* Supplied records *
============

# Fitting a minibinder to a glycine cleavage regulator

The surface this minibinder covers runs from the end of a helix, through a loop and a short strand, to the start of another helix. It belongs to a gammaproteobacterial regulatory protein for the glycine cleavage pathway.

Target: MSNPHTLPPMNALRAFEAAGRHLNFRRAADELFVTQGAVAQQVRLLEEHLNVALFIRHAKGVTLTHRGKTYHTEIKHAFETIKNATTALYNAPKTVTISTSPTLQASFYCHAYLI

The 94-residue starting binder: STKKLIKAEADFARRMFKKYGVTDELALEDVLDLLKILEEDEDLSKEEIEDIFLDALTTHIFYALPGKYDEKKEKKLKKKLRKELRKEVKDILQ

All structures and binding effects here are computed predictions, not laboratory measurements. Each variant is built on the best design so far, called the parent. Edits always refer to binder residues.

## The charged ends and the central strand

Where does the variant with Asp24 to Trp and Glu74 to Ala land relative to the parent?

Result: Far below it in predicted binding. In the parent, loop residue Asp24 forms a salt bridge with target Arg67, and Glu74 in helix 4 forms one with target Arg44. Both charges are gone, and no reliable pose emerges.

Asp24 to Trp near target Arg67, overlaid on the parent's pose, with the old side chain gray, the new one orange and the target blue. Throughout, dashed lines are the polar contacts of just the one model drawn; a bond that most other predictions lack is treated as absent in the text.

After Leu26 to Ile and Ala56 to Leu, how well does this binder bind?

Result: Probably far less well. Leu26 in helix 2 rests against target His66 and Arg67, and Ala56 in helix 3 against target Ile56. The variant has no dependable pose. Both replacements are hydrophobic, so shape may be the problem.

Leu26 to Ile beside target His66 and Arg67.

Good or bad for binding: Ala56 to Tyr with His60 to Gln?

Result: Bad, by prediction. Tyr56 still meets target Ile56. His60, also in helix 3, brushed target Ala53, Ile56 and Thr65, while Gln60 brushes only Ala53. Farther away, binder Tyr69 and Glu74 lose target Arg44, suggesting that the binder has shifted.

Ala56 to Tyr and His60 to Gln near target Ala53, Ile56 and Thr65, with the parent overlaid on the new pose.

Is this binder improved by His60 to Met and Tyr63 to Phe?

============

* Your task *
What is wanted is every line from the first line of the entries through the line that contains "Where does the", given again exactly.

* Answer below *
# Fitting a minibinder to a glycine cleavage regulator

The surface this minibinder covers runs from the end of a helix, through a loop and a short strand, to the start of another helix. It belongs to a gammaproteobacterial regulatory protein for the glycine cleavage pathway.

Target: MSNPHTLPPMNALRAFEAAGRHLNFRRAADELFVTQGAVAQQVRLLEEHLNVALFIRHAKGVTLTHRGKTYHTEIKHAFETIKNATTALYNAPKTVTISTSPTLQASFYCHAYLI

The 94-residue starting binder: STKKLIKAEADFARRMFKKYGVTDELALEDVLDLLKILEEDEDLSKEEIEDIFLDALTTHIFYALPGKYDEKKEKKLKKKLRKELRKEVKDILQ

All structures and binding effects here are computed predictions, not laboratory measurements. Each variant is built on the best design so far, called the parent. Edits always refer to binder residues.

## The charged ends and the central strand

Where does the variant with Asp24 to Trp and Glu74 to Ala land relative to the parent?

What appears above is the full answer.